Including a cap in an escalation clause tells the seller the buyer’s top price. That does not leave any room for negotiation. It may allow the seller to simply counter at that top price. In any event, the buyer may be paying more than the seller would otherwise accept through a fixed price offer. An escalation clause may also tell the seller the buyer is committed to purchase and is not willing to walk away. That may hamper future negotiation if the escalation clause offer is not accepted but the parties continue to talk.

Escalation clauses can help create a contract. Escalation clauses can also create problems and in some cases interfere with creation of a contract. Before using an escalation clause, a buyer (and a seller) should consider all aspects of the situation and make sure he or she understands pros and cons of the clause.
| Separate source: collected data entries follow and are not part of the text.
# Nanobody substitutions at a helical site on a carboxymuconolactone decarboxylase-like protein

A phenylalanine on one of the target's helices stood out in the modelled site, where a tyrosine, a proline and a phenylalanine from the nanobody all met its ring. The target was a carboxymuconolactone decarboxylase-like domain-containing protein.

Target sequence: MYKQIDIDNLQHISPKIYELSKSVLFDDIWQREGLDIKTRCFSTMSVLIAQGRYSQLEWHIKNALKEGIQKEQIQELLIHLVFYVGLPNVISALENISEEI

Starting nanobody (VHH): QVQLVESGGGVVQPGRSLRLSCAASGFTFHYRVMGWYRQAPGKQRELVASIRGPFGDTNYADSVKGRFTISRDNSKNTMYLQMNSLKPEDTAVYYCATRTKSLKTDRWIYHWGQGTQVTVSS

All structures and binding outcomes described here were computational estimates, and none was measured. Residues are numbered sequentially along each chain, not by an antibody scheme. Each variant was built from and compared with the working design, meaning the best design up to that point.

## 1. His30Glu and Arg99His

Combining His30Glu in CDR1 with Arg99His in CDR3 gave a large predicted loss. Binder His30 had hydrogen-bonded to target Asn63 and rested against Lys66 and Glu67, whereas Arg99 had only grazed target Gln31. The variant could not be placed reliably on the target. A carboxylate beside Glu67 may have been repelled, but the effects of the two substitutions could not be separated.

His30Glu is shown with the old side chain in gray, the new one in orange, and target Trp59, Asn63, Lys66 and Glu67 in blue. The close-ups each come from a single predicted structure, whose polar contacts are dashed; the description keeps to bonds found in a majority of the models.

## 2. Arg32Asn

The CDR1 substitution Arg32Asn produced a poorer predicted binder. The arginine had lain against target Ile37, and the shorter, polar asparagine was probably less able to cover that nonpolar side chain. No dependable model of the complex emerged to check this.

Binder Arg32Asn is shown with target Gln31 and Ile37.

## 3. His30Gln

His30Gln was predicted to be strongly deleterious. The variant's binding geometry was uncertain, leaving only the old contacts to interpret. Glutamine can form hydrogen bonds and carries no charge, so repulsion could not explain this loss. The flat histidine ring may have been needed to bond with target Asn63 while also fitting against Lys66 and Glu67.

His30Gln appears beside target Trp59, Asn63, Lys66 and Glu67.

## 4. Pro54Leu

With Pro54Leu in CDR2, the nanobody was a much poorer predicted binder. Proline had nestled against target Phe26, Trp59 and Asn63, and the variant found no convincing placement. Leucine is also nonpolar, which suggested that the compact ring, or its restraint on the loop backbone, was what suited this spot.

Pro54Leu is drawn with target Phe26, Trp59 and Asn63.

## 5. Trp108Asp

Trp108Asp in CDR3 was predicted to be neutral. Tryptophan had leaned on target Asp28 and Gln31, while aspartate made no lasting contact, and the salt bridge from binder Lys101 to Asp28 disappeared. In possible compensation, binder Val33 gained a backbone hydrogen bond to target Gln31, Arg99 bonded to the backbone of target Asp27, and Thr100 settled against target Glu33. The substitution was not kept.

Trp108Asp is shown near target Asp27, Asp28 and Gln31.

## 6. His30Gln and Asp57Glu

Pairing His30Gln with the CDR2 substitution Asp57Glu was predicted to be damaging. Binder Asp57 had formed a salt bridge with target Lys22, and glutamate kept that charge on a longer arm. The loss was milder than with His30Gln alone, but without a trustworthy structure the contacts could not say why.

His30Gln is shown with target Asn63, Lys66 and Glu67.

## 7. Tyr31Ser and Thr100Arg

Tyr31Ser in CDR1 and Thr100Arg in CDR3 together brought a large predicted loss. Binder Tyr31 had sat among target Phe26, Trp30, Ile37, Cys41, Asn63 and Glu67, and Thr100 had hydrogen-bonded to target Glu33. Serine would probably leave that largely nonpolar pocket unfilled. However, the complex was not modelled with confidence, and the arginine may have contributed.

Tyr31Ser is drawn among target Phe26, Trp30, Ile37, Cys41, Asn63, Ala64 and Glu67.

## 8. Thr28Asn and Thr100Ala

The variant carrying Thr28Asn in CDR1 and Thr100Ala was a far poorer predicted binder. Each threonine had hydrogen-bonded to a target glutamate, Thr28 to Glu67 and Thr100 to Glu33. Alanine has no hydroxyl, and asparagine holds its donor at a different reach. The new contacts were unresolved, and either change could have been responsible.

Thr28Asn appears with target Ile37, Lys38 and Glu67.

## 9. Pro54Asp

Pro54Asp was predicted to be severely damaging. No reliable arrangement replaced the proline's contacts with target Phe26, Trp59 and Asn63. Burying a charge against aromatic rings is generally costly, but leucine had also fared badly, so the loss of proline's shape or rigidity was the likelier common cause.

Because escalation clauses are more complex than they appear at first blush, this could be one time where consultation with an experienced real estate attorney is priceless. 

Escalation clauses are not necessarily the best course in a hot market. If used, they should be used with caution.

William G. Morris is the principal of William G. Morris, P.A. William G. Morris and his firm have represented clients in Collier County for over 30 years. His practice includes litigation and divorce, business law, estate planning, associations, and real estate. The information in this column is general in nature and not intended as legal advice.